▶ REQUIREMENT
Pull every line with "nanobody" from the data below and copy it.

------------------------------------

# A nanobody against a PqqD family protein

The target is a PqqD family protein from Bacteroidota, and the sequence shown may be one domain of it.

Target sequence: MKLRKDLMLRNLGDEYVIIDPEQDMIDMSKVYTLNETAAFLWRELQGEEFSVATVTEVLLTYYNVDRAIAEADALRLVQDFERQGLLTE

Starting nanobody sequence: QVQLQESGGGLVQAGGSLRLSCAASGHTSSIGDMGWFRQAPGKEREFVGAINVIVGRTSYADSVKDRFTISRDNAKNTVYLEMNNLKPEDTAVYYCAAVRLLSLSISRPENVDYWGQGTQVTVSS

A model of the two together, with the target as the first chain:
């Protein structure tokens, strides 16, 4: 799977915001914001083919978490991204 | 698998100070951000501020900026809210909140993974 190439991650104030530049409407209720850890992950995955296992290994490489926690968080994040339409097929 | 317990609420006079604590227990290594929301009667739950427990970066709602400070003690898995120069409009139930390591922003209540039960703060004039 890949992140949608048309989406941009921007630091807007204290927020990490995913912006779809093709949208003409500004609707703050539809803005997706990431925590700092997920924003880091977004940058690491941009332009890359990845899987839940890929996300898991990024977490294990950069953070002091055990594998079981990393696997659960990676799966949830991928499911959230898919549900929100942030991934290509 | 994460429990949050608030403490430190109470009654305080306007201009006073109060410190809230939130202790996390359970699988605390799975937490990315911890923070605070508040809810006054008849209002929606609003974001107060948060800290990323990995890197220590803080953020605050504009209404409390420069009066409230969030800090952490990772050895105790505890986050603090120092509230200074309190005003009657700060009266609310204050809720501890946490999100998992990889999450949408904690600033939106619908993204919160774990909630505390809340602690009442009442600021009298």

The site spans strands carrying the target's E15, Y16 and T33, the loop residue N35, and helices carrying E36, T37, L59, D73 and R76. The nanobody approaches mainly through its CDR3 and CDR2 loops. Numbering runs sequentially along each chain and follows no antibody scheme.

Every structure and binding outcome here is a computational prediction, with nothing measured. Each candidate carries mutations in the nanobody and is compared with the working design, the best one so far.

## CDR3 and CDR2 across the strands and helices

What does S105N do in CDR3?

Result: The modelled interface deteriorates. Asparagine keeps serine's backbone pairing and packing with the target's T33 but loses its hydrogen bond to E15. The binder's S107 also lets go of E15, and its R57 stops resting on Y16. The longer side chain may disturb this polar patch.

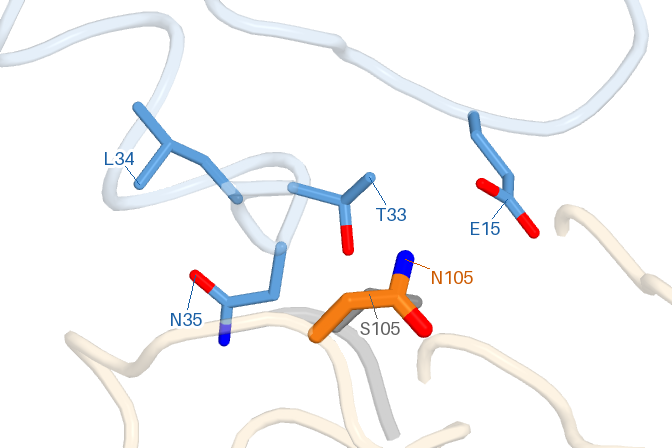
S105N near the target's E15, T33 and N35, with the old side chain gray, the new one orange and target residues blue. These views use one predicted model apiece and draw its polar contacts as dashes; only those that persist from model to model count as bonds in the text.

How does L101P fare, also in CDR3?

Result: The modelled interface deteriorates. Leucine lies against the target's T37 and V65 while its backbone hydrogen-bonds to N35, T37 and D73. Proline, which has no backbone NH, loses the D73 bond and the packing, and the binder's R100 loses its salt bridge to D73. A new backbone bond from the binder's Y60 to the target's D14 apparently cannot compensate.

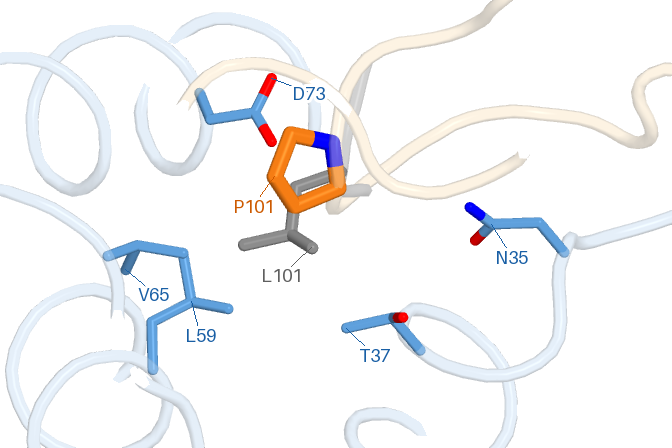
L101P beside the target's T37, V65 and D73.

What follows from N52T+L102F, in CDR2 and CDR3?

------------------------------------

▶ EXPECTED OUTPUT
# A nanobody against a PqqD family protein
Starting nanobody sequence: QVQLQESGGGLVQAGGSLRLSCAASGHTSSIGDMGWFRQAPGKEREFVGAINVIVGRTSYADSVKDRFTISRDNAKNTVYLEMNNLKPEDTAVYYCAAVRLLSLSISRPENVDYWGQGTQVTVSS
The site spans strands carrying the target's E15, Y16 and T33, the loop residue N35, and helices carrying E36, T37, L59, D73 and R76. The nanobody approaches mainly through its CDR3 and CDR2 loops. Numbering runs sequentially along each chain and follows no antibody scheme.
Every structure and binding outcome here is a computational prediction, with nothing measured. Each candidate carries mutations in the nanobody and is compared with the working design, the best one so far.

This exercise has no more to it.